Further, everything is quite simple: proportionally, with an increase in bitrate, the codec uses Band Folding less and less, since, in fact, the bitrate becomes sufficient to encode higher frequencies without the need for their artificial restoration. The higher the bitrate, the wider the range will be encoded without using Band Folding.

4. Instead of a conclusion

As for me, the “threshold of transparency” (or “Transparency”, as native English speakers call it), which is expressed in my inability to distinguish the original from the compressed analogue, is approx. 170 kbps For mp3, this parameter is in the range of 224-256 kbit / s, depending on the nature of the music.

What is there to say. Technology is developing rapidly. And not only audio data compression technologies - all technologies, I’m not afraid to generalize. It is especially pleasant that such high-quality technologies, which allow deceiving the human ear so qualitatively and allowing being so universal, also develop and remain free and open.
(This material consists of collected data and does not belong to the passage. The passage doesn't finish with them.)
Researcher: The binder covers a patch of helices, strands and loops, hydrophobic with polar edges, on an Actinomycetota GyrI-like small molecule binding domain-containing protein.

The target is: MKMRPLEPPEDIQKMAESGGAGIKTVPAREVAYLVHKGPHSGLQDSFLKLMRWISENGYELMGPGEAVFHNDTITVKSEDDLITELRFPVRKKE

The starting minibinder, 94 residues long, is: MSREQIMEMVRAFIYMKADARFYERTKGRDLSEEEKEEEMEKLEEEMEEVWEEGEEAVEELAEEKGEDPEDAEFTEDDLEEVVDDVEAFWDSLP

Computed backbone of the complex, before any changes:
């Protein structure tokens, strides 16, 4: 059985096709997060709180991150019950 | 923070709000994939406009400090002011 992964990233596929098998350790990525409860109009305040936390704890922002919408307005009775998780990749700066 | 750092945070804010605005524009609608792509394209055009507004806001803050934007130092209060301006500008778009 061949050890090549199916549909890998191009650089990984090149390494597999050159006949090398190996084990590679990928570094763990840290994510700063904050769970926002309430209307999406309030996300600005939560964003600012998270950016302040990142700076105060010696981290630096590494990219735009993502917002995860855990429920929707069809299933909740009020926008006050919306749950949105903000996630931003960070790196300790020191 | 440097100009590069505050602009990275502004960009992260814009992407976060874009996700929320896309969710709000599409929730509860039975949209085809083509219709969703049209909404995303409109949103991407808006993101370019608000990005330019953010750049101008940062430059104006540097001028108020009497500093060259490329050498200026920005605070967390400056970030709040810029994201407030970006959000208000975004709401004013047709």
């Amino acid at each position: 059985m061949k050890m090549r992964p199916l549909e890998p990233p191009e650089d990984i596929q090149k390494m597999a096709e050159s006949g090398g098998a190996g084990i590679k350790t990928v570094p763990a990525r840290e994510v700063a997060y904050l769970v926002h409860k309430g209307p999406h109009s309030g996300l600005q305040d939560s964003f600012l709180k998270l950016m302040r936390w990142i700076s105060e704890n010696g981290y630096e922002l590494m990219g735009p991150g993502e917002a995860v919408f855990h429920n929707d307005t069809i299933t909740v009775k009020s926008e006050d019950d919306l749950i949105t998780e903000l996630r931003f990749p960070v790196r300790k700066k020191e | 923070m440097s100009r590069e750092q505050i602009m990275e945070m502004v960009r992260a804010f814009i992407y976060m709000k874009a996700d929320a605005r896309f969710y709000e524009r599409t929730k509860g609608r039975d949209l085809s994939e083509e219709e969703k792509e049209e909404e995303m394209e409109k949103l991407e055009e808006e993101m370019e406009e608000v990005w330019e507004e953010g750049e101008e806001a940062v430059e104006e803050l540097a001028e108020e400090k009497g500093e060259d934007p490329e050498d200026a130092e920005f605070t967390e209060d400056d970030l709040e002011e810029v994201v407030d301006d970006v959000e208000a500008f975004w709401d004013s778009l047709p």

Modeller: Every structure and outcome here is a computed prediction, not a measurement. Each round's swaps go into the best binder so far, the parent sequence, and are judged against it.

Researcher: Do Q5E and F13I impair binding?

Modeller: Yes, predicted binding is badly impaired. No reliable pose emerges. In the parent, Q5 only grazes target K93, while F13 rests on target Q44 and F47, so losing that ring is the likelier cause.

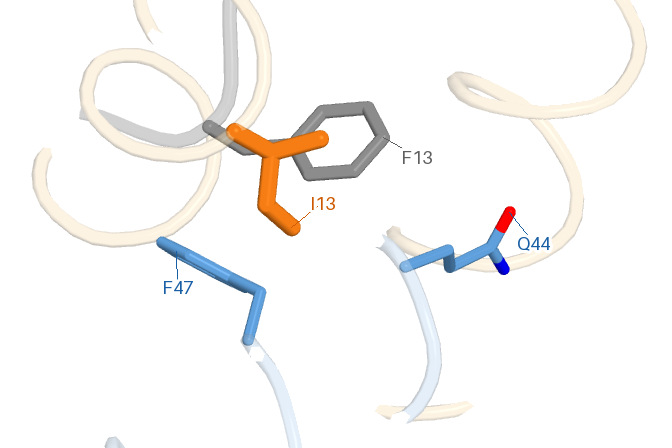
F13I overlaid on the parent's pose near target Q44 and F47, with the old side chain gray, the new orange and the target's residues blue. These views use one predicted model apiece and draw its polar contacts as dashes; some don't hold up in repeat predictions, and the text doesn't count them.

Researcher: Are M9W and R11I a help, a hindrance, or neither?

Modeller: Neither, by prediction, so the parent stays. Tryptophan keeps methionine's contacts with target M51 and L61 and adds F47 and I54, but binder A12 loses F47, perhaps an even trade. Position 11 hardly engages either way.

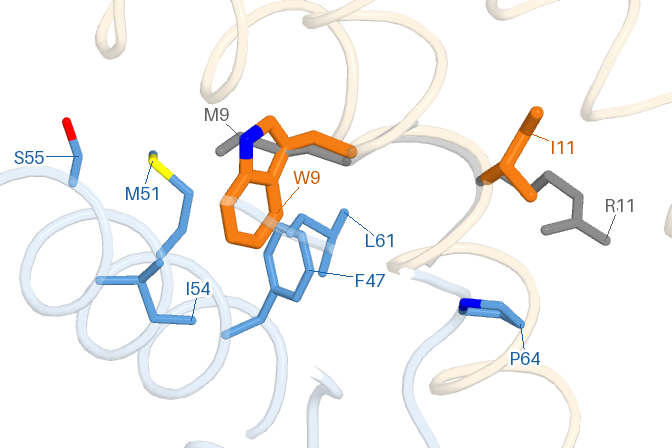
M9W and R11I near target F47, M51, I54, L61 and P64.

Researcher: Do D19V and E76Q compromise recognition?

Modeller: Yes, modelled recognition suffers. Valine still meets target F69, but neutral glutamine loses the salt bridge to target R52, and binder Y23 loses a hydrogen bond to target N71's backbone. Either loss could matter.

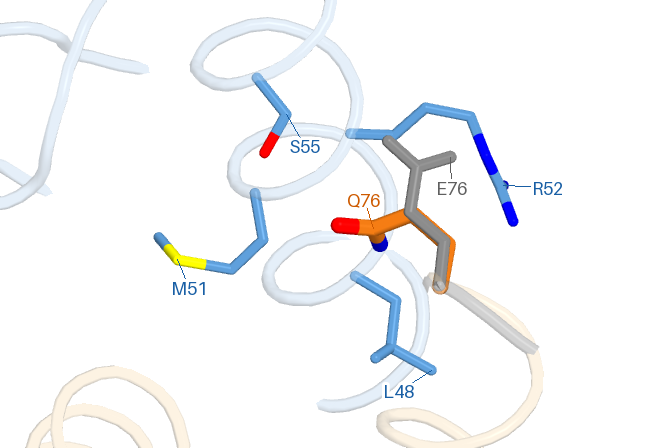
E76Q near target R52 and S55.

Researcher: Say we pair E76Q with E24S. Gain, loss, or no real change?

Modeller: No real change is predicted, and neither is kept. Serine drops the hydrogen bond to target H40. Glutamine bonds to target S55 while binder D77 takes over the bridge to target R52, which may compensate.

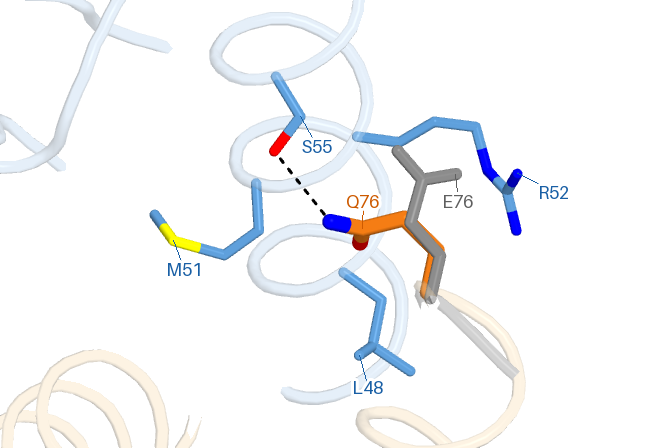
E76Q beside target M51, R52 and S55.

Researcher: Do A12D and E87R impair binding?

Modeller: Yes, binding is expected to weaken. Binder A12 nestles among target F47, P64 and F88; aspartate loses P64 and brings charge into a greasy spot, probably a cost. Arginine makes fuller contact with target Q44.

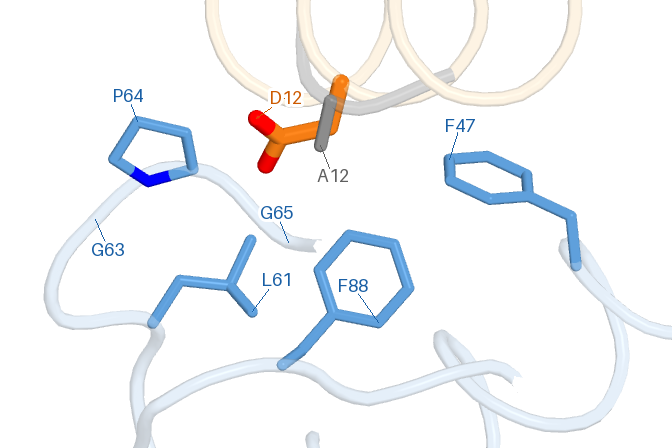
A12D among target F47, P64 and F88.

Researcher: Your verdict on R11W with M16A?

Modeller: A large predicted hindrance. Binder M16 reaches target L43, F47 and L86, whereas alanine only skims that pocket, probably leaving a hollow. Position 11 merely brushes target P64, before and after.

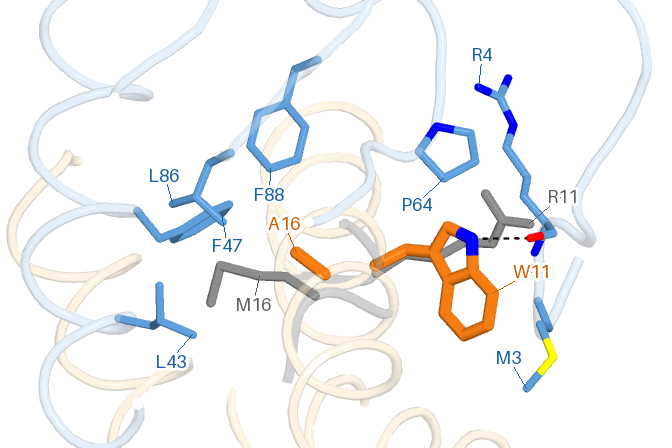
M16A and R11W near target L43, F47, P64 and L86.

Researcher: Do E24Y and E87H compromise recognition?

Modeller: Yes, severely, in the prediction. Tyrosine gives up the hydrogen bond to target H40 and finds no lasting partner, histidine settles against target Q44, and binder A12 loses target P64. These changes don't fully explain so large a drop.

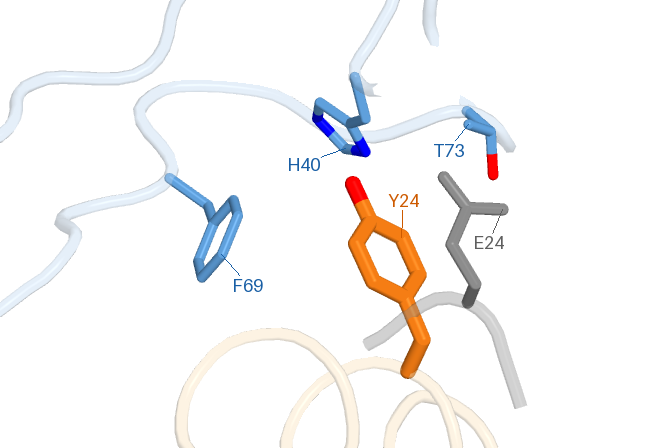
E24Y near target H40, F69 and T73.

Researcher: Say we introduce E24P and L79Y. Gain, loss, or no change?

Thanks to the developers and those amazing people who create and drive progress. And also thanks to everyone for their attention and to everyone who mastered the article to the end.

PS: The article will be amended if significant inaccuracies are detected; syntax and semantic errors will be corrected.

PPS: Link to my own article written using the telegra.ph service . It has not been published anywhere, it is my work of authorship (the author can be verified) and is an older version of the current article.